REQUIRED ACTION: Two lines in the listing below mark the span: one contains "Student: How does S29F/F57Y fare?" and one contains "Tutor: The variant". Reproduce both of them and everything between, exactly.

[[ DATA EXCERPTS, beginning ]]

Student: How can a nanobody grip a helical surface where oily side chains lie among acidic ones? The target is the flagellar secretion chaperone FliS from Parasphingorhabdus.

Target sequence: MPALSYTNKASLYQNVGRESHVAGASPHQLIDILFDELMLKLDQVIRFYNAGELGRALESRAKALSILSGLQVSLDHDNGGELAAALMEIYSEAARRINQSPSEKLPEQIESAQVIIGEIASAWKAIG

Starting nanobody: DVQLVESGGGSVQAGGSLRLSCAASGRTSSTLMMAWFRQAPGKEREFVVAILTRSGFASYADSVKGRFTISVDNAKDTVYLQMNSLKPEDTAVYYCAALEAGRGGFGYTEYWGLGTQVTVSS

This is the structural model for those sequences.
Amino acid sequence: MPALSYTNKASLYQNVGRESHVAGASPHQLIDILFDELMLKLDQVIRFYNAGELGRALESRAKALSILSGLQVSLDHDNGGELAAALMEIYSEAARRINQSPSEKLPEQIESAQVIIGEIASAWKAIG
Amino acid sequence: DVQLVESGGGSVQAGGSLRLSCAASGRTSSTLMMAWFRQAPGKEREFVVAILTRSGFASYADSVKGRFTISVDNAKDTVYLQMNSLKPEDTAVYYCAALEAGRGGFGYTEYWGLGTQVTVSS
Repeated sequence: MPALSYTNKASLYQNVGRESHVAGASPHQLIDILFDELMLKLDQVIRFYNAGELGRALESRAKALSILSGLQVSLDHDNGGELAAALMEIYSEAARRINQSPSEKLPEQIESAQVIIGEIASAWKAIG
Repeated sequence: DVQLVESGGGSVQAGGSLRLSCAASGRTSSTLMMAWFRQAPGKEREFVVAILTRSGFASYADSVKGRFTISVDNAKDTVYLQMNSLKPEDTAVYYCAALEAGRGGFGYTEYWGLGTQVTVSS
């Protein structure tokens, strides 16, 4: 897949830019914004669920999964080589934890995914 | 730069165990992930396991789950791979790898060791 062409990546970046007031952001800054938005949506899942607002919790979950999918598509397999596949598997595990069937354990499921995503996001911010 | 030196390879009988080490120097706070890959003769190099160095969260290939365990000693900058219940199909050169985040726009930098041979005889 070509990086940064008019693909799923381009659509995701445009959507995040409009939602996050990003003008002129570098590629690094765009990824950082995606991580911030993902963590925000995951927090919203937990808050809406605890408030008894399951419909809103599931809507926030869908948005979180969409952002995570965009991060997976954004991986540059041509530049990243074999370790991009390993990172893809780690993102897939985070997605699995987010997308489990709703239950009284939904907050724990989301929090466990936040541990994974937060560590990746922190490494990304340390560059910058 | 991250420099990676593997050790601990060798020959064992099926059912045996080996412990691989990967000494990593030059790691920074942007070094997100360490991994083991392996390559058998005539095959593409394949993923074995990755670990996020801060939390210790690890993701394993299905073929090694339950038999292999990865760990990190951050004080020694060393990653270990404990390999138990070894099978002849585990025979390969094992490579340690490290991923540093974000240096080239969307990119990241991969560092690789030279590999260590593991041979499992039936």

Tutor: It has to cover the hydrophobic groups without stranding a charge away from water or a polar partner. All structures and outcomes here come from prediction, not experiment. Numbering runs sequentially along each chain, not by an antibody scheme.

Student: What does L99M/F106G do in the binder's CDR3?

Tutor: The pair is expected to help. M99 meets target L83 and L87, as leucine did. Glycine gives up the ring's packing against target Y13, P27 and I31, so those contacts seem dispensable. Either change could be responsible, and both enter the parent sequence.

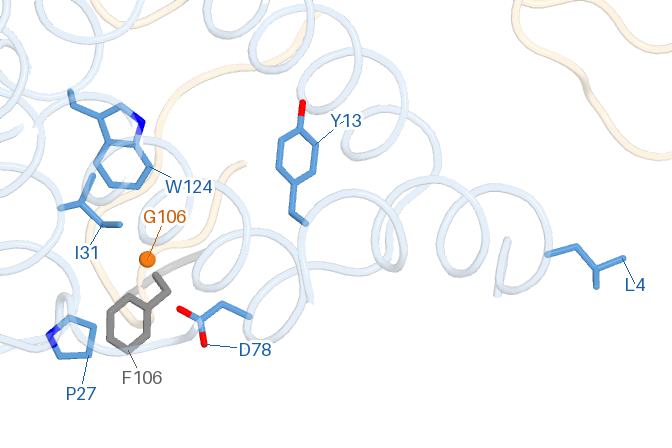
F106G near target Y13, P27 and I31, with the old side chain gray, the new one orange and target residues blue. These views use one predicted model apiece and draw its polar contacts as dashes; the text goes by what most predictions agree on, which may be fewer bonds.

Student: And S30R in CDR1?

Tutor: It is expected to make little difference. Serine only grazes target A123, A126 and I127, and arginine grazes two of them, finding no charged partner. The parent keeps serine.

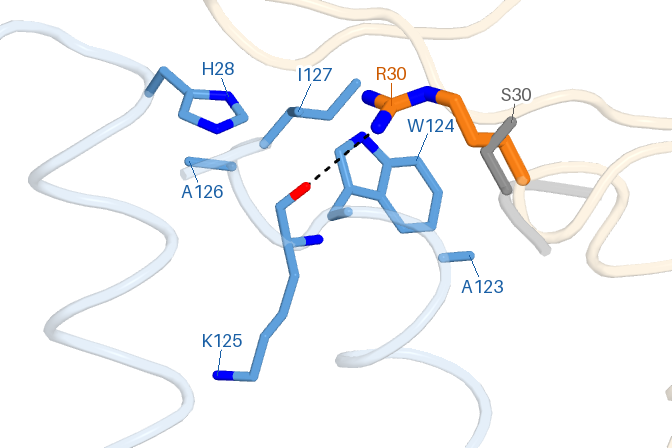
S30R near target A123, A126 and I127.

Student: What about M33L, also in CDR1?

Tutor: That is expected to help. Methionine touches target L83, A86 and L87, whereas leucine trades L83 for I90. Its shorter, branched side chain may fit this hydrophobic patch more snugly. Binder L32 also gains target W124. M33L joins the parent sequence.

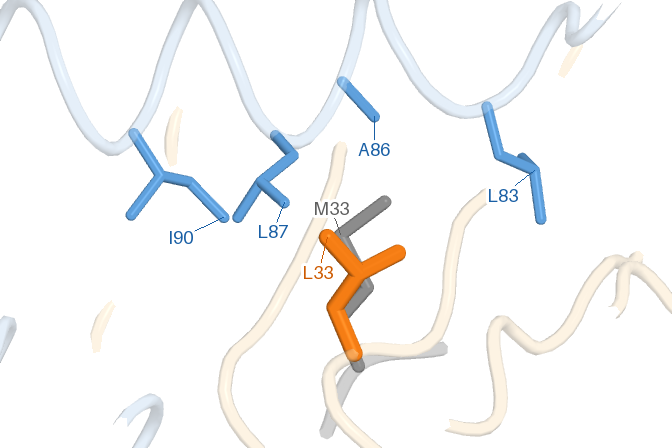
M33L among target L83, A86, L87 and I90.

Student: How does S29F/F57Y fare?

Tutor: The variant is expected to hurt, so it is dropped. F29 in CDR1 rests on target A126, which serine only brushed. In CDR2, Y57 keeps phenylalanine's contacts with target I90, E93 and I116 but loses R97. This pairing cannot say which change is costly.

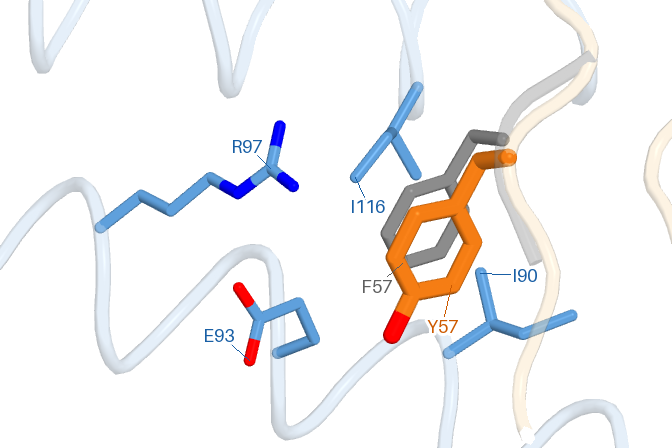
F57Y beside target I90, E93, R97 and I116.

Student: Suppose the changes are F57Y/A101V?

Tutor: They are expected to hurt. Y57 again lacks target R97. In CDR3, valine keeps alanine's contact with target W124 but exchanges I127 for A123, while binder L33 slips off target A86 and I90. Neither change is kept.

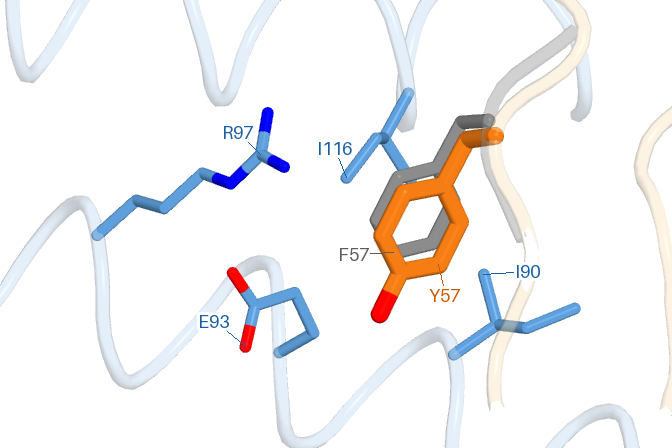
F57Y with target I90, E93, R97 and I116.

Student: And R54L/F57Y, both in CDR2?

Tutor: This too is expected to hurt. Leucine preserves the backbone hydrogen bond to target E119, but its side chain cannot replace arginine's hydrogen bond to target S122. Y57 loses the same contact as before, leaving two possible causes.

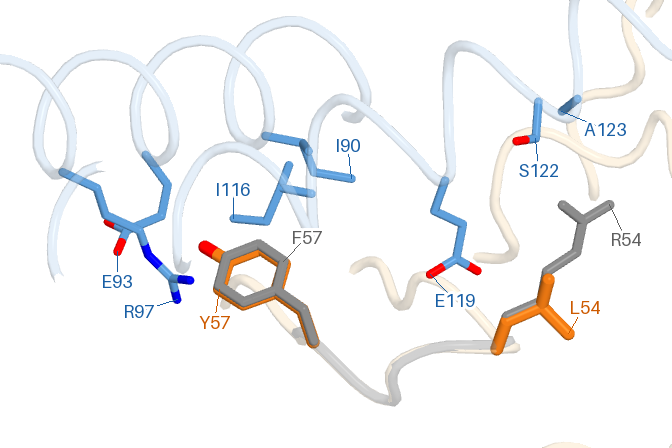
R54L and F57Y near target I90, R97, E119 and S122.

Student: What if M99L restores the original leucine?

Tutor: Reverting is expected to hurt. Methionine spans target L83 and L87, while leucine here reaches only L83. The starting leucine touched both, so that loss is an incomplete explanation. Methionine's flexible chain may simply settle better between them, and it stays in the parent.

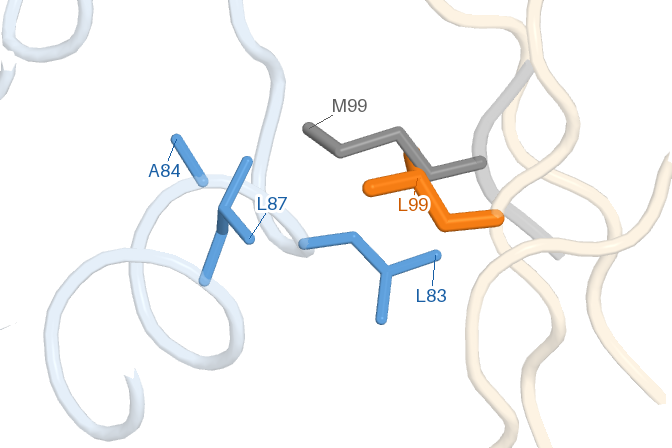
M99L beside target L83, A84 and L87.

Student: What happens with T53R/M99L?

[[ DATA EXCERPTS, end ]]

COMPLETED EXERCISE:
Student: How does S29F/F57Y fare?

Tutor: The variant is expected to hurt, so it is dropped. F29 in CDR1 rests on target A126, which serine only brushed. In CDR2, Y57 keeps phenylalanine's contacts with target I90, E93 and I116 but loses R97. This pairing cannot say which change is costly.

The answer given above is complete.